> _YOUR TASK_
Give the entries again exactly, without pictures.

Data records
- - - - - - -

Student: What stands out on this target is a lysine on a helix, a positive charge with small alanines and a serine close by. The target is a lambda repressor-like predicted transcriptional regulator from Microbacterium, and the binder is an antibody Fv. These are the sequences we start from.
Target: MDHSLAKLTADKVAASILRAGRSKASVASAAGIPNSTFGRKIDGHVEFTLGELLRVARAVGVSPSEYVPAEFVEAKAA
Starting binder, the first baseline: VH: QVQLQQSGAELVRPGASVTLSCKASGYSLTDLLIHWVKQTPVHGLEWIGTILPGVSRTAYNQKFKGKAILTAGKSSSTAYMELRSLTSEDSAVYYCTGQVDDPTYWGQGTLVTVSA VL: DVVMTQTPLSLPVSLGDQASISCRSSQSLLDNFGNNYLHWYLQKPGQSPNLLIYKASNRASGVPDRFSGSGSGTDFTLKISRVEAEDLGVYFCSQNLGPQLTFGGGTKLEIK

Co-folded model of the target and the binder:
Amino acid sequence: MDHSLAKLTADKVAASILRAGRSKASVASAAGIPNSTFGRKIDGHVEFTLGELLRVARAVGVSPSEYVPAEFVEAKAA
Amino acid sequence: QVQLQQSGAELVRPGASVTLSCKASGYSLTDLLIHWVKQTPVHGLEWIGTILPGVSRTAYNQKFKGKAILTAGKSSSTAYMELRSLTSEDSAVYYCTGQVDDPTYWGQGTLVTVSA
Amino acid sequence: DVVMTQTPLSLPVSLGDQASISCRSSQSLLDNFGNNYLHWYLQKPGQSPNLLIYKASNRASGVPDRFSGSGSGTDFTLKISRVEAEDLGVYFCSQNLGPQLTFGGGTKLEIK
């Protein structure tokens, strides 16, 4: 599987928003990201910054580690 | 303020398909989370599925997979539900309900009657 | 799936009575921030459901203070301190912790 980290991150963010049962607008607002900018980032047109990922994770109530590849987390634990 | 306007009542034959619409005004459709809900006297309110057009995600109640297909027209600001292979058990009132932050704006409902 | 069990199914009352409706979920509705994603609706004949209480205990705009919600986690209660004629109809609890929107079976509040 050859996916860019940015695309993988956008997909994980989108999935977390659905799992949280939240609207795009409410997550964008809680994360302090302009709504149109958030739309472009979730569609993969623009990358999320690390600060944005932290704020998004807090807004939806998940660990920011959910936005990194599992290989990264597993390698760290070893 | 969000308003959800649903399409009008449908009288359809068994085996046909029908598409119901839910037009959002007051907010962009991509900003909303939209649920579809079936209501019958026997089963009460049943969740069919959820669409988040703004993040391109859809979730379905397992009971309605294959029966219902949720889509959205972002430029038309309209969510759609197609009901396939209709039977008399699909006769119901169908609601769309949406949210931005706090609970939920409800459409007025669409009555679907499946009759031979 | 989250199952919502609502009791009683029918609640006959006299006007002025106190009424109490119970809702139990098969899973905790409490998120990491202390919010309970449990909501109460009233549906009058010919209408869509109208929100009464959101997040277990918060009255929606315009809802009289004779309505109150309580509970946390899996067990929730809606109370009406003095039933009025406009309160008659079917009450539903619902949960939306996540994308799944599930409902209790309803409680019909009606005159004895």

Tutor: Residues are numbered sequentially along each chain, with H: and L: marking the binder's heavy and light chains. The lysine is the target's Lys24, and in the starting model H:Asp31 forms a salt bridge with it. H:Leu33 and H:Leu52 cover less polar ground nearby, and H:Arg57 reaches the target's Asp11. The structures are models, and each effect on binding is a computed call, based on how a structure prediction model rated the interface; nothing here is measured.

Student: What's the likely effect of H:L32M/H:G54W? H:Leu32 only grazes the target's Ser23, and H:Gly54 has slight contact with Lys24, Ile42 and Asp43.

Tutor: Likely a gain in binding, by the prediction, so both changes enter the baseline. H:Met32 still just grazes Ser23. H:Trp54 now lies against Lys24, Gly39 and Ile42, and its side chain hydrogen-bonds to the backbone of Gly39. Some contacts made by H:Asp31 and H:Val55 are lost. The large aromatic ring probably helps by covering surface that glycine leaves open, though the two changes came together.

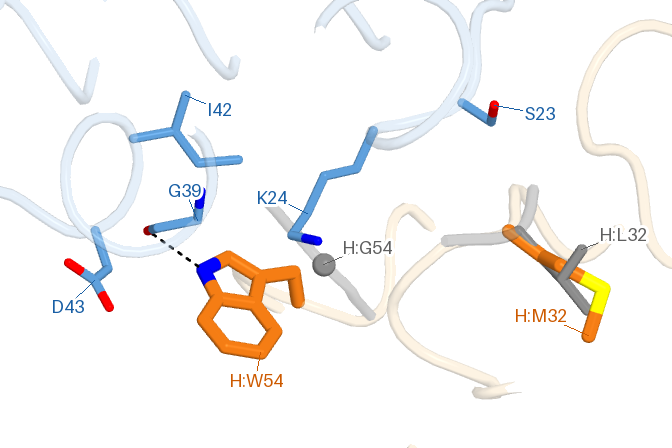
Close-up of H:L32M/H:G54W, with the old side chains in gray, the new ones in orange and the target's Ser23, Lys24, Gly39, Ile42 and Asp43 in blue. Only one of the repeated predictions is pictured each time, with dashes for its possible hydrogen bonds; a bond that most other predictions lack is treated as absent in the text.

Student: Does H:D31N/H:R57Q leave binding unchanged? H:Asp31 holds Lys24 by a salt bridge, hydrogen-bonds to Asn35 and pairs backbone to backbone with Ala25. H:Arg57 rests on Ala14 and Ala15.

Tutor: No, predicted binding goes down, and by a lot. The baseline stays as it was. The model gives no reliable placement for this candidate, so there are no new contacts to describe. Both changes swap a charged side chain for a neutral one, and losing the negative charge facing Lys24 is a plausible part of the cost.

- - - - - - -

> _SOLVED EXERCISE_
Student: What stands out on this target is a lysine on a helix, a positive charge with small alanines and a serine close by. The target is a lambda repressor-like predicted transcriptional regulator from Microbacterium, and the binder is an antibody Fv. These are the sequences we start from.
Target: MDHSLAKLTADKVAASILRAGRSKASVASAAGIPNSTFGRKIDGHVEFTLGELLRVARAVGVSPSEYVPAEFVEAKAA
Starting binder, the first baseline: VH: QVQLQQSGAELVRPGASVTLSCKASGYSLTDLLIHWVKQTPVHGLEWIGTILPGVSRTAYNQKFKGKAILTAGKSSSTAYMELRSLTSEDSAVYYCTGQVDDPTYWGQGTLVTVSA VL: DVVMTQTPLSLPVSLGDQASISCRSSQSLLDNFGNNYLHWYLQKPGQSPNLLIYKASNRASGVPDRFSGSGSGTDFTLKISRVEAEDLGVYFCSQNLGPQLTFGGGTKLEIK

Co-folded model of the target and the binder:
Amino acid sequence: MDHSLAKLTADKVAASILRAGRSKASVASAAGIPNSTFGRKIDGHVEFTLGELLRVARAVGVSPSEYVPAEFVEAKAA
Amino acid sequence: QVQLQQSGAELVRPGASVTLSCKASGYSLTDLLIHWVKQTPVHGLEWIGTILPGVSRTAYNQKFKGKAILTAGKSSSTAYMELRSLTSEDSAVYYCTGQVDDPTYWGQGTLVTVSA
Amino acid sequence: DVVMTQTPLSLPVSLGDQASISCRSSQSLLDNFGNNYLHWYLQKPGQSPNLLIYKASNRASGVPDRFSGSGSGTDFTLKISRVEAEDLGVYFCSQNLGPQLTFGGGTKLEIK
């Protein structure tokens, strides 16, 4: 599987928003990201910054580690 | 303020398909989370599925997979539900309900009657 | 799936009575921030459901203070301190912790 980290991150963010049962607008607002900018980032047109990922994770109530590849987390634990 | 306007009542034959619409005004459709809900006297309110057009995600109640297909027209600001292979058990009132932050704006409902 | 069990199914009352409706979920509705994603609706004949209480205990705009919600986690209660004629109809609890929107079976509040 050859996916860019940015695309993988956008997909994980989108999935977390659905799992949280939240609207795009409410997550964008809680994360302090302009709504149109958030739309472009979730569609993969623009990358999320690390600060944005932290704020998004807090807004939806998940660990920011959910936005990194599992290989990264597993390698760290070893 | 969000308003959800649903399409009008449908009288359809068994085996046909029908598409119901839910037009959002007051907010962009991509900003909303939209649920579809079936209501019958026997089963009460049943969740069919959820669409988040703004993040391109859809979730379905397992009971309605294959029966219902949720889509959205972002430029038309309209969510759609197609009901396939209709039977008399699909006769119901169908609601769309949406949210931005706090609970939920409800459409007025669409009555679907499946009759031979 | 989250199952919502609502009791009683029918609640006959006299006007002025106190009424109490119970809702139990098969899973905790409490998120990491202390919010309970449990909501109460009233549906009058010919209408869509109208929100009464959101997040277990918060009255929606315009809802009289004779309505109150309580509970946390899996067990929730809606109370009406003095039933009025406009309160008659079917009450539903619902949960939306996540994308799944599930409902209790309803409680019909009606005159004895």

Tutor: Residues are numbered sequentially along each chain, with H: and L: marking the binder's heavy and light chains. The lysine is the target's Lys24, and in the starting model H:Asp31 forms a salt bridge with it. H:Leu33 and H:Leu52 cover less polar ground nearby, and H:Arg57 reaches the target's Asp11. The structures are models, and each effect on binding is a computed call, based on how a structure prediction model rated the interface; nothing here is measured.

Student: What's the likely effect of H:L32M/H:G54W? H:Leu32 only grazes the target's Ser23, and H:Gly54 has slight contact with Lys24, Ile42 and Asp43.

Tutor: Likely a gain in binding, by the prediction, so both changes enter the baseline. H:Met32 still just grazes Ser23. H:Trp54 now lies against Lys24, Gly39 and Ile42, and its side chain hydrogen-bonds to the backbone of Gly39. Some contacts made by H:Asp31 and H:Val55 are lost. The large aromatic ring probably helps by covering surface that glycine leaves open, though the two changes came together.

Close-up of H:L32M/H:G54W, with the old side chains in gray, the new ones in orange and the target's Ser23, Lys24, Gly39, Ile42 and Asp43 in blue. Only one of the repeated predictions is pictured each time, with dashes for its possible hydrogen bonds; a bond that most other predictions lack is treated as absent in the text.

Student: Does H:D31N/H:R57Q leave binding unchanged? H:Asp31 holds Lys24 by a salt bridge, hydrogen-bonds to Asn35 and pairs backbone to backbone with Ala25. H:Arg57 rests on Ala14 and Ala15.

Tutor: No, predicted binding goes down, and by a lot. The baseline stays as it was. The model gives no reliable placement for this candidate, so there are no new contacts to describe. Both changes swap a charged side chain for a neutral one, and losing the negative charge facing Lys24 is a plausible part of the cost.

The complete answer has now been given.